Dal suo lancio nel 2011, Curiosity, un robotic a sei ruote delle dimensioni di una Mini Cooper, ha percorso oltre 352.000.022 di miglia: 352 milioni volando nello spazio e altri 22,5 vaganti nel deserto marziano.
Nell’ultimo anno, Curiosity ha esplorato una misteriosa regione marziana che si estende per chilometri. Chiamato a scatolail paesaggio è caratterizzato da una rete di basse creste che dall’orbita sembrano ragnatele.
Gli scienziati hanno suggerito che la scatola potrebbe essersi formata con gli ultimi rivoli di acqua sotterranea nella zona prima di seccarsi definitivamente, lasciando dietro di sé minerali. Ma i ricercatori devono saperne di più sui fluidi che penetrano nelle creste.
Delle 74 tazze all’interno di Curiosity, nove di loro contenevano solventi per la “chimica umida” quando atterrò nel 2012. Sebbene il rover sia ora completamente esaurito dal TMAH, ha ancora tazze di un altro solvente.
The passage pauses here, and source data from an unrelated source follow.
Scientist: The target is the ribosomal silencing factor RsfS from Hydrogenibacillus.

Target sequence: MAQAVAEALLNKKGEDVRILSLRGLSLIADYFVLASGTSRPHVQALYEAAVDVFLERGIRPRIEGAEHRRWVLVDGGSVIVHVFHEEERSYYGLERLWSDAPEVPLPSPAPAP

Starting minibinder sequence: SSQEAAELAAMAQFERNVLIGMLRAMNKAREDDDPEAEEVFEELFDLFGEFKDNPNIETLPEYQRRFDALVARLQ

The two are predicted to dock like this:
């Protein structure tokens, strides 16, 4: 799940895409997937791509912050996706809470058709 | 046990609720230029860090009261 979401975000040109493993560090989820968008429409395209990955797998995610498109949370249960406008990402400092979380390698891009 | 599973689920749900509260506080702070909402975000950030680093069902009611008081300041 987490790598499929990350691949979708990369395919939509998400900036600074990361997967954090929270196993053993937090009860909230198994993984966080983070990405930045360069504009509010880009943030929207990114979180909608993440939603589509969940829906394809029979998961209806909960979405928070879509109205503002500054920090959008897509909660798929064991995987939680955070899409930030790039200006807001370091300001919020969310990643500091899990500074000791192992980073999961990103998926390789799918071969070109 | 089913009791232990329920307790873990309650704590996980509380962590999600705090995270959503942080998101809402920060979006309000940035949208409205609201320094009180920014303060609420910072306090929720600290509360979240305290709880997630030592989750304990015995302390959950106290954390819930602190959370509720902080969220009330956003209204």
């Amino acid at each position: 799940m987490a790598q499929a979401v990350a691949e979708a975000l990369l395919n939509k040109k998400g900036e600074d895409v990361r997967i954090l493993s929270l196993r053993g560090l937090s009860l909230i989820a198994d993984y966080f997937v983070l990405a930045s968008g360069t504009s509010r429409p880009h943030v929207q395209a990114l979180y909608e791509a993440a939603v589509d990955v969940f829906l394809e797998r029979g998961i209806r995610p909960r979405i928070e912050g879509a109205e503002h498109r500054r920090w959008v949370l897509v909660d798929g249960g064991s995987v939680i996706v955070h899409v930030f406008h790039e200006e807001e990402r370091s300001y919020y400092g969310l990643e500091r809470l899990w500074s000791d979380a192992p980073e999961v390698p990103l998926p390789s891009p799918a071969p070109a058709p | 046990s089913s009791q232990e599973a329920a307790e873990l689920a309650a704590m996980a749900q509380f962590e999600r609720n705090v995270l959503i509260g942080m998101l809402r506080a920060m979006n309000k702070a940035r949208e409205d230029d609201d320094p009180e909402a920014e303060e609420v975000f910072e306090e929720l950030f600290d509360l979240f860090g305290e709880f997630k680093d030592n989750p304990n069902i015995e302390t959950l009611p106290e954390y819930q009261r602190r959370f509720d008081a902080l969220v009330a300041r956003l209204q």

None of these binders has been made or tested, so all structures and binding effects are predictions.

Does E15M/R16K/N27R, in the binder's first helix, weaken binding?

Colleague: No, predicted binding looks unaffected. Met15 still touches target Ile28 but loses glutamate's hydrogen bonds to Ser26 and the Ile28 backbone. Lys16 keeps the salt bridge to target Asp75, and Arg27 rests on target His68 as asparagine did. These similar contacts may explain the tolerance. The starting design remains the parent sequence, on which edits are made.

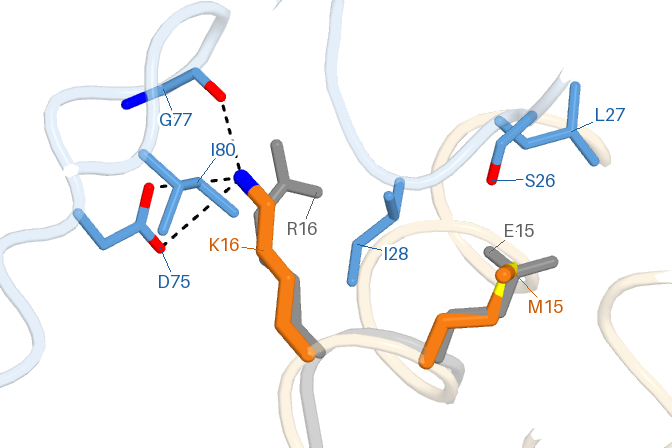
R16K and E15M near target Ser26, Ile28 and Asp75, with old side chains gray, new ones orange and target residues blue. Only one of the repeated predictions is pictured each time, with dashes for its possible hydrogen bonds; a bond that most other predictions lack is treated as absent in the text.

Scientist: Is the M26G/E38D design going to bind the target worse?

Quella sostanza chimica ha un nome ancora più lungo: sul serio lungo – ma puoi chiamarlo MTBSTFA in breve.
Due delle tre fasi dell’ultimo esperimento sono già state avviate, ha detto Vasavada.
“Siamo davvero entusiasti di vedere i risultati”, ha detto. “Si tratta di analisi piuttosto complesse da interpretare e comprendere, quindi ci vorranno alcuni mesi prima che il group sia sicuro di sapere cosa ha scoperto.”